• **Assigned task**: Track down every line below that holds "Methionine" and copy it.

____ Source records

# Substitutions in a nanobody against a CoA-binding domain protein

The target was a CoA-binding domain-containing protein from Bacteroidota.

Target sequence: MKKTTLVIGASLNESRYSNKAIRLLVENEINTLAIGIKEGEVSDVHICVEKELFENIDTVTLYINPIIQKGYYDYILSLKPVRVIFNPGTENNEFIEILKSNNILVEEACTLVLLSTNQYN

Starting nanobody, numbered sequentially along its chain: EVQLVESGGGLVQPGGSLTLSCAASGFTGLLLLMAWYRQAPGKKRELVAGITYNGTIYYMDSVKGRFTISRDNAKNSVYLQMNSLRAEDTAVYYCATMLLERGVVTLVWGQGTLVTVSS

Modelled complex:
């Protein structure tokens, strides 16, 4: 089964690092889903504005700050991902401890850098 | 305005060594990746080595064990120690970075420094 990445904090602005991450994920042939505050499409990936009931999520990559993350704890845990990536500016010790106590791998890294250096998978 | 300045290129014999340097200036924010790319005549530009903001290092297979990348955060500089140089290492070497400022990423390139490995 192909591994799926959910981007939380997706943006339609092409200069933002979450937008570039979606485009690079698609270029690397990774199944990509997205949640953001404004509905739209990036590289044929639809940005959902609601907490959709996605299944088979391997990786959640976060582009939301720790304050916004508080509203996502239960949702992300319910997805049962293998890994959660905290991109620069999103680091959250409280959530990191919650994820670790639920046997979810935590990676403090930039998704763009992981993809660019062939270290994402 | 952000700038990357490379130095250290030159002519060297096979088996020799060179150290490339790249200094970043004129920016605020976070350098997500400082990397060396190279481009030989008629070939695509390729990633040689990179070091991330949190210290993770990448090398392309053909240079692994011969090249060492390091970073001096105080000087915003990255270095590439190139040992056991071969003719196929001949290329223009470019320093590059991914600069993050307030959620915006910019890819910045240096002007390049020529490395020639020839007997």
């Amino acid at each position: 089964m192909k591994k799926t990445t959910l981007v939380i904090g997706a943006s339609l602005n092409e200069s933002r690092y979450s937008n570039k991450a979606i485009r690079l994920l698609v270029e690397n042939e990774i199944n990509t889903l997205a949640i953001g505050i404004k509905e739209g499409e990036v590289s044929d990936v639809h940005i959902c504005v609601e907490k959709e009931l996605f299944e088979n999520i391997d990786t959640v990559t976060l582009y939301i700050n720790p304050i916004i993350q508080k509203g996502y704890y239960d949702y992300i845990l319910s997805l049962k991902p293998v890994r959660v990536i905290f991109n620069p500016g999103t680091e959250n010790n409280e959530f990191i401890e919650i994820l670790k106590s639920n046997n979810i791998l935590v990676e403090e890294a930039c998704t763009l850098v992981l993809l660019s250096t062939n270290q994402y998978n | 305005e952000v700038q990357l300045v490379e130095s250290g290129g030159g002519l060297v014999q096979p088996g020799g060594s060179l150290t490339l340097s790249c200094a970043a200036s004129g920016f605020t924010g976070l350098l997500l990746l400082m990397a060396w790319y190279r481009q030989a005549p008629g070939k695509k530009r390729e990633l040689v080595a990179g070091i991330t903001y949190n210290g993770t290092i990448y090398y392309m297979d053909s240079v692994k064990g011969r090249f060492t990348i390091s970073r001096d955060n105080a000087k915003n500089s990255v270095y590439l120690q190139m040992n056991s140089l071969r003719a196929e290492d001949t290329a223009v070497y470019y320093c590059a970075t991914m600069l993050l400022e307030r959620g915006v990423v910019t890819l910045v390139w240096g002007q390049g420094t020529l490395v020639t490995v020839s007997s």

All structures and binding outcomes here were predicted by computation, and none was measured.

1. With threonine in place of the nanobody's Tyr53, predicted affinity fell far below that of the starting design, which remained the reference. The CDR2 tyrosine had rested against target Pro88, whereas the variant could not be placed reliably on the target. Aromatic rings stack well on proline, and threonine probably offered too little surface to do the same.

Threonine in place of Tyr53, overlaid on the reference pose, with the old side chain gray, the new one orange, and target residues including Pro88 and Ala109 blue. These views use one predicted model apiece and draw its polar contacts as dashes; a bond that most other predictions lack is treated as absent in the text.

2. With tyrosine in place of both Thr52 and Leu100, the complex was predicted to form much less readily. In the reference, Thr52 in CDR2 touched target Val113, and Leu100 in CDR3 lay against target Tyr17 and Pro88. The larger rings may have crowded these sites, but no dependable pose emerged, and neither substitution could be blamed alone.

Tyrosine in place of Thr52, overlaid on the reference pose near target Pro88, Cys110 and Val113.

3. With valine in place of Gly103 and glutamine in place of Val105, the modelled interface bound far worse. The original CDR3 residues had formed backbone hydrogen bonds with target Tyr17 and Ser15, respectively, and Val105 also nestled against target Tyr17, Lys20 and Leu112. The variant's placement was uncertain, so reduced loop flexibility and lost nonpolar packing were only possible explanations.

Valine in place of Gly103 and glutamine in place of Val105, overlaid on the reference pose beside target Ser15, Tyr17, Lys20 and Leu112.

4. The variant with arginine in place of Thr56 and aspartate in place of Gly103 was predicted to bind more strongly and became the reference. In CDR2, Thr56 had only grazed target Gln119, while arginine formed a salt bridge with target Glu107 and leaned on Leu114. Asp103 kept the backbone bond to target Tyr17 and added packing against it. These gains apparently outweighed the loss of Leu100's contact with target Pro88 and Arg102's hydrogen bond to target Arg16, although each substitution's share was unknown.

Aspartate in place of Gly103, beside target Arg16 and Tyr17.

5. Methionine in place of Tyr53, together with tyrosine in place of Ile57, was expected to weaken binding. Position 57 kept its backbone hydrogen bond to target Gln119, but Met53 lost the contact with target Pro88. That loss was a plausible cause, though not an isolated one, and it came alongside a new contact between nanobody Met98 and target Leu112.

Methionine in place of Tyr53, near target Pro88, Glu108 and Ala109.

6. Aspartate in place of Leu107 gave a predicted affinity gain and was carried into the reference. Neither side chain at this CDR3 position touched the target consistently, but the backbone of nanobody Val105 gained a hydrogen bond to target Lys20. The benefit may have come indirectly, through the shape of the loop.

________

• **Response area**:
5. Methionine in place of Tyr53, together with tyrosine in place of Ile57, was expected to weaken binding. Position 57 kept its backbone hydrogen bond to target Gln119, but Met53 lost the contact with target Pro88. That loss was a plausible cause, though not an isolated one, and it came alongside a new contact between nanobody Met98 and target Leu112.
Methionine in place of Tyr53, near target Pro88, Glu108 and Ala109.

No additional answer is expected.